**YOUR INSTRUCTIONS:**
Set down the line containing "## 4. V8F, R13K and A64V" and each line after it through the last line of the records, exactly, leaving pictures out.

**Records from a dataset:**
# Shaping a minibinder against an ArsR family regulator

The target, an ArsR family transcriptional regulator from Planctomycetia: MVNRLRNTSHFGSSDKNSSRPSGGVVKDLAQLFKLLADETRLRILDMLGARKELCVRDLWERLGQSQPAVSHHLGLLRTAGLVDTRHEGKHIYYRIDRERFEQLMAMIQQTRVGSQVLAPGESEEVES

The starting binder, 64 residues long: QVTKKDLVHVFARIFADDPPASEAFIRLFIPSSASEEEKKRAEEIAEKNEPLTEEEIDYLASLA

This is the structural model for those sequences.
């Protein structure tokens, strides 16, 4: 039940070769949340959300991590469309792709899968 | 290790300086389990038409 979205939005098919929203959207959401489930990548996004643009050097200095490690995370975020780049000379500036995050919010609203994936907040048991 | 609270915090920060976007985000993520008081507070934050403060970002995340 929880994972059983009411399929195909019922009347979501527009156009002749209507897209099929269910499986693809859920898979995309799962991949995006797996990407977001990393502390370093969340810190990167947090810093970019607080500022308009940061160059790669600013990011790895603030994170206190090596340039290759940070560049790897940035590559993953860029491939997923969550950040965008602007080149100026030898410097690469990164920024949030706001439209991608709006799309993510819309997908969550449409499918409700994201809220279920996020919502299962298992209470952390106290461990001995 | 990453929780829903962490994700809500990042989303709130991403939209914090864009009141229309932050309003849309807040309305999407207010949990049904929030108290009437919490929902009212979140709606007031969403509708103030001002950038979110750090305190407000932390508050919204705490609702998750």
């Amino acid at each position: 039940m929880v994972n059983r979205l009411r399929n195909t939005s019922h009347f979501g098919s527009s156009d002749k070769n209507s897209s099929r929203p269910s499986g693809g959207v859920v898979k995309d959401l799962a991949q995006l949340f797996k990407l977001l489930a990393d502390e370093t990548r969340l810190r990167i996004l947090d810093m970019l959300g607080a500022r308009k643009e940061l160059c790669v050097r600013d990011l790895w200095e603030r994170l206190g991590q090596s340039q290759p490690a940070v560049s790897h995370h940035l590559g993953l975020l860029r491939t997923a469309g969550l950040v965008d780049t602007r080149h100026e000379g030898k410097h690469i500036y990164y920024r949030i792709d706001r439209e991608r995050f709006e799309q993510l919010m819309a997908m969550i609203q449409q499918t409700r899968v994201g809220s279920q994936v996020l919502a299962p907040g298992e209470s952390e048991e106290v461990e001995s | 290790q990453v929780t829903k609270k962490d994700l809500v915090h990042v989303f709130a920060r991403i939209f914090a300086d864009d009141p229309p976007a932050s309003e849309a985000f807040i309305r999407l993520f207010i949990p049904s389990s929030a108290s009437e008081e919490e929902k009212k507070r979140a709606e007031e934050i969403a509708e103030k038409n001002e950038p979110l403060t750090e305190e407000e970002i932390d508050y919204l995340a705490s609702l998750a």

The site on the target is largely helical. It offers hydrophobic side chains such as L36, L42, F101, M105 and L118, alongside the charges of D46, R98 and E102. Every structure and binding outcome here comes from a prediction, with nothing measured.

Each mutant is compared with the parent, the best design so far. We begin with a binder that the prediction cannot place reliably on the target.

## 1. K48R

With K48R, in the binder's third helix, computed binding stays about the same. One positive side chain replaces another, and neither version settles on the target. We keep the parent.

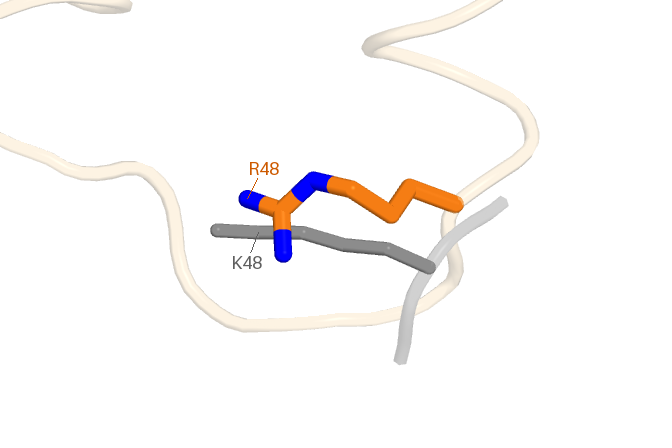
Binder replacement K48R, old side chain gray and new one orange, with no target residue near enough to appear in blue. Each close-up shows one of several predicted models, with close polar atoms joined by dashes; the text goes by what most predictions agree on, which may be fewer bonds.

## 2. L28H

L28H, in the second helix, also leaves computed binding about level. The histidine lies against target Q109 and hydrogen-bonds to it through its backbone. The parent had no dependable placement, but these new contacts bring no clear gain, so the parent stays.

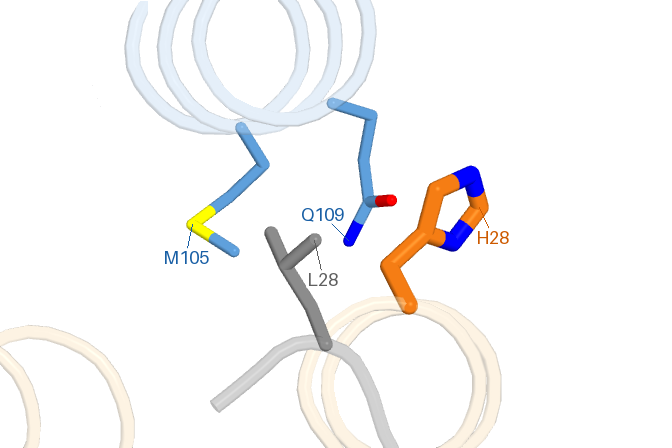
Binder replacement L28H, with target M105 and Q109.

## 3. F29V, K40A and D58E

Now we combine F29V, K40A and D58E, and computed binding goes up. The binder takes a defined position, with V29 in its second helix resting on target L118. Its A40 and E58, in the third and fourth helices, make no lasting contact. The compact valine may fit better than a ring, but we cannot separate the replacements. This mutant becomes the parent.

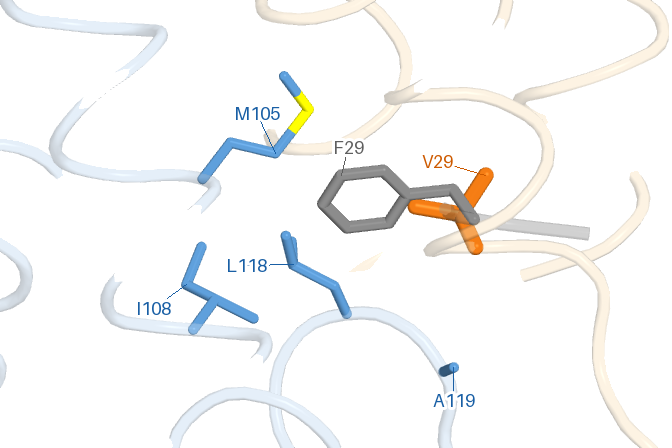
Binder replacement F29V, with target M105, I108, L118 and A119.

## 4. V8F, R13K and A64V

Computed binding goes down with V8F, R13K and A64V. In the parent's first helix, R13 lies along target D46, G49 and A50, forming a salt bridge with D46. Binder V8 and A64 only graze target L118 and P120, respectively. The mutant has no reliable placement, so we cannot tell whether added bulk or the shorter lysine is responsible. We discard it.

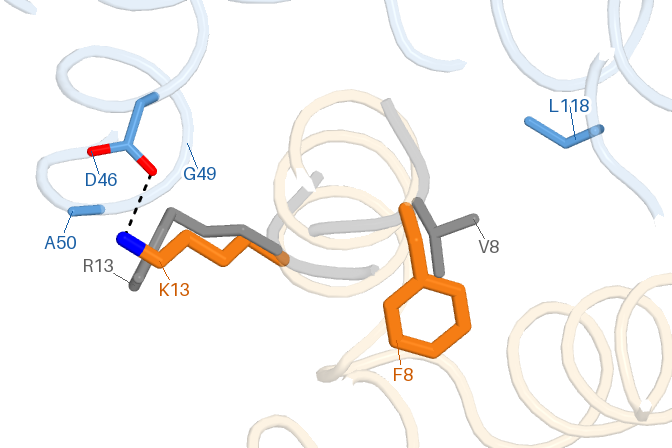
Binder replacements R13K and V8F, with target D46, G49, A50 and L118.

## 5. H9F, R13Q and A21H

**EXPECTED OUTPUT:**
## 4. V8F, R13K and A64V

Computed binding goes down with V8F, R13K and A64V. In the parent's first helix, R13 lies along target D46, G49 and A50, forming a salt bridge with D46. Binder V8 and A64 only graze target L118 and P120, respectively. The mutant has no reliable placement, so we cannot tell whether added bulk or the shorter lysine is responsible. We discard it.

Binder replacements R13K and V8F, with target D46, G49, A50 and L118.

## 5. H9F, R13Q and A21H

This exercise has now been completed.